_WORK TO BE COMPLETED_
The response should consist of the data below, copied exactly, with no pictures in it.

#####

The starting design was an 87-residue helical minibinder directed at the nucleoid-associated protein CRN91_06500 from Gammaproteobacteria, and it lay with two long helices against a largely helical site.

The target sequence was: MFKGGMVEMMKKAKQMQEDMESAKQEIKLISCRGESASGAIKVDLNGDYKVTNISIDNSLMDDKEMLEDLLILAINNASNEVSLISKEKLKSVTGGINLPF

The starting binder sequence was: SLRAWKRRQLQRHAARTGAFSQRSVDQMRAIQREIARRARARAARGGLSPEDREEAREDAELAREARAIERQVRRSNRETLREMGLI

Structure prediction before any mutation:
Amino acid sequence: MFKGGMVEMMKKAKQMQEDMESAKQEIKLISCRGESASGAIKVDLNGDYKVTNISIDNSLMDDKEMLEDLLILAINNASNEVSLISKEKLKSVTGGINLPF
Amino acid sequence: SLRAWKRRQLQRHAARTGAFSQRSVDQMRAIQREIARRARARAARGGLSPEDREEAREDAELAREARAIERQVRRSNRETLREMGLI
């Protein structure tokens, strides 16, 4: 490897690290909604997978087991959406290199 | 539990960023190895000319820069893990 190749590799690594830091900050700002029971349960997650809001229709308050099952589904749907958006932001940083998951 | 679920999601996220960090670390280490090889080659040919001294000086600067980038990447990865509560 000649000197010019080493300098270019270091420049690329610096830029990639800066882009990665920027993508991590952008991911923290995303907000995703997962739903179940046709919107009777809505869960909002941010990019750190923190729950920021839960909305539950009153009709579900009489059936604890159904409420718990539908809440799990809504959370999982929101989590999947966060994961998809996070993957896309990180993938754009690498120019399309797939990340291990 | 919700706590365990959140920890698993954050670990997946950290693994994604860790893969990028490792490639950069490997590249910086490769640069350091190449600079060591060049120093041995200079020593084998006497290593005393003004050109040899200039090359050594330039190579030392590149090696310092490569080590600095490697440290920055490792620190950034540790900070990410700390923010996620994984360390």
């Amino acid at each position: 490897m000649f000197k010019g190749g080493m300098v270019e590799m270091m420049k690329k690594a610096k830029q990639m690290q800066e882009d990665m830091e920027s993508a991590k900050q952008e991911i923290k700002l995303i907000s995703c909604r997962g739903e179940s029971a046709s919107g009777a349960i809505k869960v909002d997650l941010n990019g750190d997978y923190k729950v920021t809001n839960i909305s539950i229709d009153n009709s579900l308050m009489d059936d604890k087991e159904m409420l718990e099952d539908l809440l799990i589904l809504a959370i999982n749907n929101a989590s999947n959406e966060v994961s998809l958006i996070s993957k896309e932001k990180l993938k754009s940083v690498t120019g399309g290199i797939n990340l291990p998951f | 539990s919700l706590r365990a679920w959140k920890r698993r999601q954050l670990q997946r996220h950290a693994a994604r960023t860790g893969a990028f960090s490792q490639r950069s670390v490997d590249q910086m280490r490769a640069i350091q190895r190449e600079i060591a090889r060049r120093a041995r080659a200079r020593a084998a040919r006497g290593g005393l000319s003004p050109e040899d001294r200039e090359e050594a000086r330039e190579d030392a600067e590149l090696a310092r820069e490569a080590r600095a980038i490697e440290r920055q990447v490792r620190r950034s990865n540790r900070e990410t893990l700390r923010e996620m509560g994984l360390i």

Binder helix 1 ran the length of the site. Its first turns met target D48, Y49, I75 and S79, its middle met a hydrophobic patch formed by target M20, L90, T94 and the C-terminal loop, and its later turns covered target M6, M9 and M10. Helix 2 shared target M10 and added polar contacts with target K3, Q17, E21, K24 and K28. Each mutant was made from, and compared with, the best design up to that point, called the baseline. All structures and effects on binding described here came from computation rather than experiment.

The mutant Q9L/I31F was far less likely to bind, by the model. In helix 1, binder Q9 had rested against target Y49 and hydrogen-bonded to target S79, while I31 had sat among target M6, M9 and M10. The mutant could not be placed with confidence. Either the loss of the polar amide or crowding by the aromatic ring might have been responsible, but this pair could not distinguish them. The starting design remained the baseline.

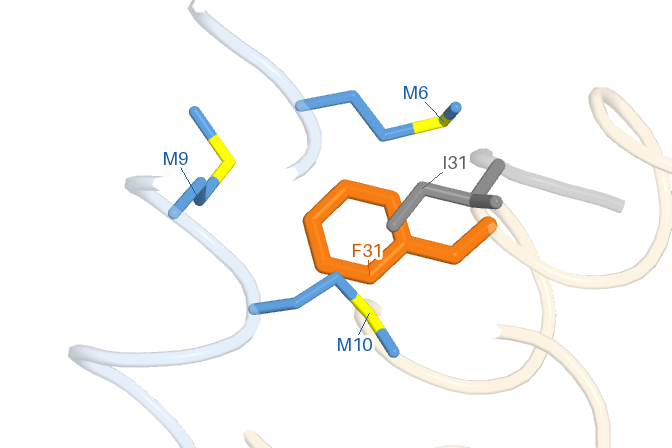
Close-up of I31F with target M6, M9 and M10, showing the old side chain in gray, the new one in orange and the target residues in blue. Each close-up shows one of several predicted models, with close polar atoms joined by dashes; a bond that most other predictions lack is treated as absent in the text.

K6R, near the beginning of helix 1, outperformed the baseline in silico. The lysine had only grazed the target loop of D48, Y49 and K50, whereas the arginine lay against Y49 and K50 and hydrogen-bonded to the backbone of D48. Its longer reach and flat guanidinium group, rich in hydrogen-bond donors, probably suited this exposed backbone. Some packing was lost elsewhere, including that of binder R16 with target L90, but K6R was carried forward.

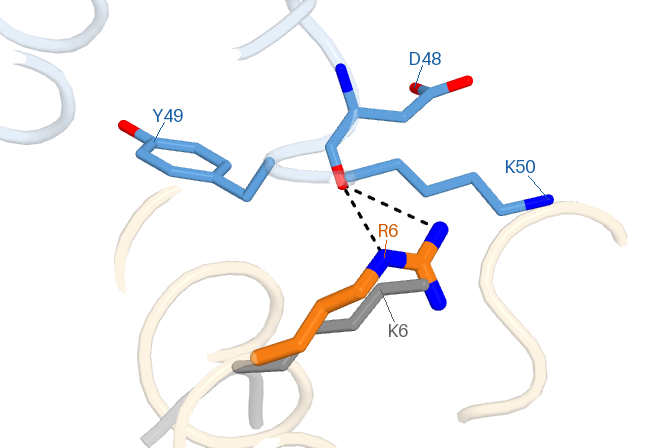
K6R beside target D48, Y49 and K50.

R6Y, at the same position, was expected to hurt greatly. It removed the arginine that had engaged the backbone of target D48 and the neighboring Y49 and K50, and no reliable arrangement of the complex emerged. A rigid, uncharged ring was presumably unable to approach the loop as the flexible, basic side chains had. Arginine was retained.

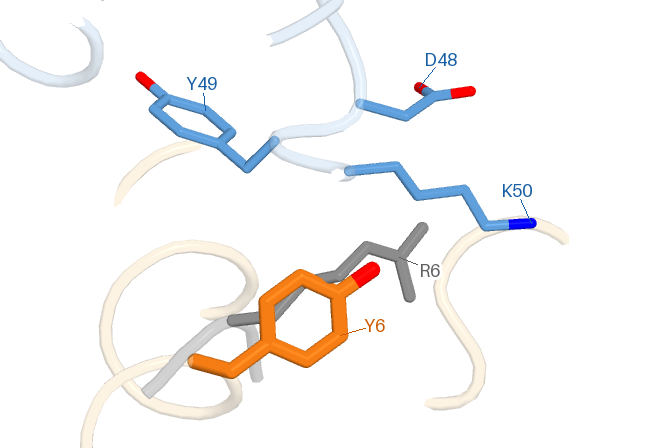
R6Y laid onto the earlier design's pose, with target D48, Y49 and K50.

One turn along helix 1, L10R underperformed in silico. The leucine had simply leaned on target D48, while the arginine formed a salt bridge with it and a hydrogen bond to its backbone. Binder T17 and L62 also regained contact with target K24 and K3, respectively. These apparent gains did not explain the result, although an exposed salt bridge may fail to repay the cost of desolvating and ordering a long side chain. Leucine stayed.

#####

_ANSWER TO THIS EXERCISE_
The starting design was an 87-residue helical minibinder directed at the nucleoid-associated protein CRN91_06500 from Gammaproteobacteria, and it lay with two long helices against a largely helical site.

The target sequence was: MFKGGMVEMMKKAKQMQEDMESAKQEIKLISCRGESASGAIKVDLNGDYKVTNISIDNSLMDDKEMLEDLLILAINNASNEVSLISKEKLKSVTGGINLPF

The starting binder sequence was: SLRAWKRRQLQRHAARTGAFSQRSVDQMRAIQREIARRARARAARGGLSPEDREEAREDAELAREARAIERQVRRSNRETLREMGLI

Structure prediction before any mutation:
Amino acid sequence: MFKGGMVEMMKKAKQMQEDMESAKQEIKLISCRGESASGAIKVDLNGDYKVTNISIDNSLMDDKEMLEDLLILAINNASNEVSLISKEKLKSVTGGINLPF
Amino acid sequence: SLRAWKRRQLQRHAARTGAFSQRSVDQMRAIQREIARRARARAARGGLSPEDREEAREDAELAREARAIERQVRRSNRETLREMGLI
């Protein structure tokens, strides 16, 4: 490897690290909604997978087991959406290199 | 539990960023190895000319820069893990 190749590799690594830091900050700002029971349960997650809001229709308050099952589904749907958006932001940083998951 | 679920999601996220960090670390280490090889080659040919001294000086600067980038990447990865509560 000649000197010019080493300098270019270091420049690329610096830029990639800066882009990665920027993508991590952008991911923290995303907000995703997962739903179940046709919107009777809505869960909002941010990019750190923190729950920021839960909305539950009153009709579900009489059936604890159904409420718990539908809440799990809504959370999982929101989590999947966060994961998809996070993957896309990180993938754009690498120019399309797939990340291990 | 919700706590365990959140920890698993954050670990997946950290693994994604860790893969990028490792490639950069490997590249910086490769640069350091190449600079060591060049120093041995200079020593084998006497290593005393003004050109040899200039090359050594330039190579030392590149090696310092490569080590600095490697440290920055490792620190950034540790900070990410700390923010996620994984360390």
């Amino acid at each position: 490897m000649f000197k010019g190749g080493m300098v270019e590799m270091m420049k690329k690594a610096k830029q990639m690290q800066e882009d990665m830091e920027s993508a991590k900050q952008e991911i923290k700002l995303i907000s995703c909604r997962g739903e179940s029971a046709s919107g009777a349960i809505k869960v909002d997650l941010n990019g750190d997978y923190k729950v920021t809001n839960i909305s539950i229709d009153n009709s579900l308050m009489d059936d604890k087991e159904m409420l718990e099952d539908l809440l799990i589904l809504a959370i999982n749907n929101a989590s999947n959406e966060v994961s998809l958006i996070s993957k896309e932001k990180l993938k754009s940083v690498t120019g399309g290199i797939n990340l291990p998951f | 539990s919700l706590r365990a679920w959140k920890r698993r999601q954050l670990q997946r996220h950290a693994a994604r960023t860790g893969a990028f960090s490792q490639r950069s670390v490997d590249q910086m280490r490769a640069i350091q190895r190449e600079i060591a090889r060049r120093a041995r080659a200079r020593a084998a040919r006497g290593g005393l000319s003004p050109e040899d001294r200039e090359e050594a000086r330039e190579d030392a600067e590149l090696a310092r820069e490569a080590r600095a980038i490697e440290r920055q990447v490792r620190r950034s990865n540790r900070e990410t893990l700390r923010e996620m509560g994984l360390i």

Binder helix 1 ran the length of the site. Its first turns met target D48, Y49, I75 and S79, its middle met a hydrophobic patch formed by target M20, L90, T94 and the C-terminal loop, and its later turns covered target M6, M9 and M10. Helix 2 shared target M10 and added polar contacts with target K3, Q17, E21, K24 and K28. Each mutant was made from, and compared with, the best design up to that point, called the baseline. All structures and effects on binding described here came from computation rather than experiment.

The mutant Q9L/I31F was far less likely to bind, by the model. In helix 1, binder Q9 had rested against target Y49 and hydrogen-bonded to target S79, while I31 had sat among target M6, M9 and M10. The mutant could not be placed with confidence. Either the loss of the polar amide or crowding by the aromatic ring might have been responsible, but this pair could not distinguish them. The starting design remained the baseline.

Close-up of I31F with target M6, M9 and M10, showing the old side chain in gray, the new one in orange and the target residues in blue. Each close-up shows one of several predicted models, with close polar atoms joined by dashes; a bond that most other predictions lack is treated as absent in the text.

K6R, near the beginning of helix 1, outperformed the baseline in silico. The lysine had only grazed the target loop of D48, Y49 and K50, whereas the arginine lay against Y49 and K50 and hydrogen-bonded to the backbone of D48. Its longer reach and flat guanidinium group, rich in hydrogen-bond donors, probably suited this exposed backbone. Some packing was lost elsewhere, including that of binder R16 with target L90, but K6R was carried forward.

K6R beside target D48, Y49 and K50.

R6Y, at the same position, was expected to hurt greatly. It removed the arginine that had engaged the backbone of target D48 and the neighboring Y49 and K50, and no reliable arrangement of the complex emerged. A rigid, uncharged ring was presumably unable to approach the loop as the flexible, basic side chains had. Arginine was retained.

R6Y laid onto the earlier design's pose, with target D48, Y49 and K50.

One turn along helix 1, L10R underperformed in silico. The leucine had simply leaned on target D48, while the arginine formed a salt bridge with it and a hydrogen bond to its backbone. Binder T17 and L62 also regained contact with target K24 and K3, respectively. These apparent gains did not explain the result, although an exposed salt bridge may fail to repay the cost of desolvating and ordering a long side chain. Leucine stayed.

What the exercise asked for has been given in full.